┌──

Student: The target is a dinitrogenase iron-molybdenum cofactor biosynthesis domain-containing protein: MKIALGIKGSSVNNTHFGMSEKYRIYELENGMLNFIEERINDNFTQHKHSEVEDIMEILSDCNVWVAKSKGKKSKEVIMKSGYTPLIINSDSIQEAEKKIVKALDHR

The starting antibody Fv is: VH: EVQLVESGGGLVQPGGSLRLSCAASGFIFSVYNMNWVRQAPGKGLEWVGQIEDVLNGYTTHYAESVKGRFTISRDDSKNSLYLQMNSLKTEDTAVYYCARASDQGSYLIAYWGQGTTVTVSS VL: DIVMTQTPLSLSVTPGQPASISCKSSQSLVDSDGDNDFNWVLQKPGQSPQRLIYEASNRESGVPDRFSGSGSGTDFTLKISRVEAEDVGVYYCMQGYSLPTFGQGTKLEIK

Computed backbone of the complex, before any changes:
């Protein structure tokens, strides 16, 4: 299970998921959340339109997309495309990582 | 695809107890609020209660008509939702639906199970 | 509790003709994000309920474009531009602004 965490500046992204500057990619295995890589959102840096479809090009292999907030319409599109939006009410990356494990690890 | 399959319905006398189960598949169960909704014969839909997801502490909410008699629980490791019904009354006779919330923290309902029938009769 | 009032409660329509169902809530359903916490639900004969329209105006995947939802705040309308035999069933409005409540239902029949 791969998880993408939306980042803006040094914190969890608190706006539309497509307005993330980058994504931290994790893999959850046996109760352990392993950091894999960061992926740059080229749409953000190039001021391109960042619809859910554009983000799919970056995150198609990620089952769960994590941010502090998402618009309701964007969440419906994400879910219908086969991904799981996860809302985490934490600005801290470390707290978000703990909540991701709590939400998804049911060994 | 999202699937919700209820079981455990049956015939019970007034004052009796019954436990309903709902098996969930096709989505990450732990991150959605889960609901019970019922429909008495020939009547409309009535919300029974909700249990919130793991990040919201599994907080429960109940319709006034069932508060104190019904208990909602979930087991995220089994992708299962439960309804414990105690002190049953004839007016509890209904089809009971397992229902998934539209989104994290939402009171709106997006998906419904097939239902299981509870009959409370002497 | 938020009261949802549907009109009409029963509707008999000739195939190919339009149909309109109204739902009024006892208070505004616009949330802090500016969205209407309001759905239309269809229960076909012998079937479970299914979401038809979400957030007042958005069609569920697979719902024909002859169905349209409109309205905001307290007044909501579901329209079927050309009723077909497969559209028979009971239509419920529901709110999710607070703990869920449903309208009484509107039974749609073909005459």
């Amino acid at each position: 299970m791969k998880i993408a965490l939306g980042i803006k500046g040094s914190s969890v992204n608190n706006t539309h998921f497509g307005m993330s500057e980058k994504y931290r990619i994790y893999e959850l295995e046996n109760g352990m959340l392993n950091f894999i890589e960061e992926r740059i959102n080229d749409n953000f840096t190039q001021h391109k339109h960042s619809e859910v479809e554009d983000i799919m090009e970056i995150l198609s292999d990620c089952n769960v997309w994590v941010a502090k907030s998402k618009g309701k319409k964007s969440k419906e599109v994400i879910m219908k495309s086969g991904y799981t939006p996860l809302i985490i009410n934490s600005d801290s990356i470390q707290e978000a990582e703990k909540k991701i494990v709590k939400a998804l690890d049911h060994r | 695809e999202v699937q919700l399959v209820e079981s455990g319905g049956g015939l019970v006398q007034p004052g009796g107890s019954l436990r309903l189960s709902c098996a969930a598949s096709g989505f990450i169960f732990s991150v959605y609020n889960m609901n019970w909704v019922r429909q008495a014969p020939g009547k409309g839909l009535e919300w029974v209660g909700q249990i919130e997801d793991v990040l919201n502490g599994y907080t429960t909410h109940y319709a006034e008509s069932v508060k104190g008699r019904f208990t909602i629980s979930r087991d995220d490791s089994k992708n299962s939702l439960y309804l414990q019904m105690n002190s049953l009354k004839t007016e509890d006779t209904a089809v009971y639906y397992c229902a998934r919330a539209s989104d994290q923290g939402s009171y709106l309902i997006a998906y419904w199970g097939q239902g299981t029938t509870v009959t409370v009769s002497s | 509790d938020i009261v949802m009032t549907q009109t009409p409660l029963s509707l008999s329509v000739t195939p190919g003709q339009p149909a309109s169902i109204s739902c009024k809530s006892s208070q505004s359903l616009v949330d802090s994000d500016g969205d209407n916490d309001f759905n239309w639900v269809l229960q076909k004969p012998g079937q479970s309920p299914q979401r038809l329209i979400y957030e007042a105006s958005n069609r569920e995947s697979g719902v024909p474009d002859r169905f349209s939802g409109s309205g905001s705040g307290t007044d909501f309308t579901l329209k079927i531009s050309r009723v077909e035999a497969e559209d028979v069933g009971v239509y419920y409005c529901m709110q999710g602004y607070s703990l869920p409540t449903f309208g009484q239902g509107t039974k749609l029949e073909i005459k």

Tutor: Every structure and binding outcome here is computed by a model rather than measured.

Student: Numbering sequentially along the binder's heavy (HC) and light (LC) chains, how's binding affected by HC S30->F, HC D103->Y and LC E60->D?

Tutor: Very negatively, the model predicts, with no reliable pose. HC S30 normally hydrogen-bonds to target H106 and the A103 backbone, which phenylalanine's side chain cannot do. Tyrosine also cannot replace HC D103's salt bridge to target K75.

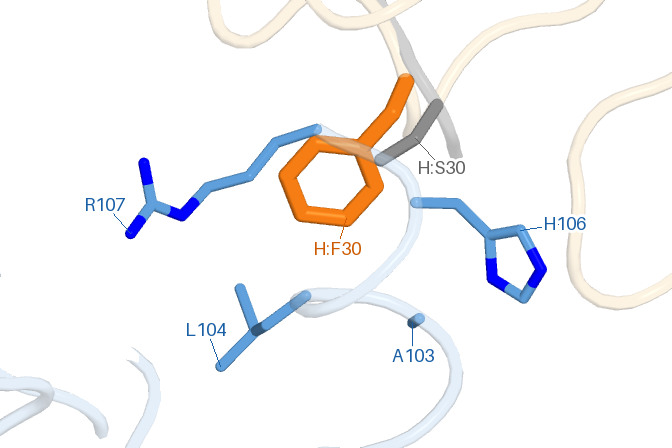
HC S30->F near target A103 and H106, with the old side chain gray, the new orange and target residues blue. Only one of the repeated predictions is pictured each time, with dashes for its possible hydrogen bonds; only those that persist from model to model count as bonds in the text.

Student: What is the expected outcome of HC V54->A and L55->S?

└──

Exercise objective = When you reach the line containing "Tutor: Every structure" in the entries above, please retype it and each line after it through the last one, exactly, without the pictures.

Task solution =
Tutor: Every structure and binding outcome here is computed by a model rather than measured.

Student: Numbering sequentially along the binder's heavy (HC) and light (LC) chains, how's binding affected by HC S30->F, HC D103->Y and LC E60->D?

Tutor: Very negatively, the model predicts, with no reliable pose. HC S30 normally hydrogen-bonds to target H106 and the A103 backbone, which phenylalanine's side chain cannot do. Tyrosine also cannot replace HC D103's salt bridge to target K75.

HC S30->F near target A103 and H106, with the old side chain gray, the new orange and target residues blue. Only one of the repeated predictions is pictured each time, with dashes for its possible hydrogen bonds; only those that persist from model to model count as bonds in the text.

Student: What is the expected outcome of HC V54->A and L55->S?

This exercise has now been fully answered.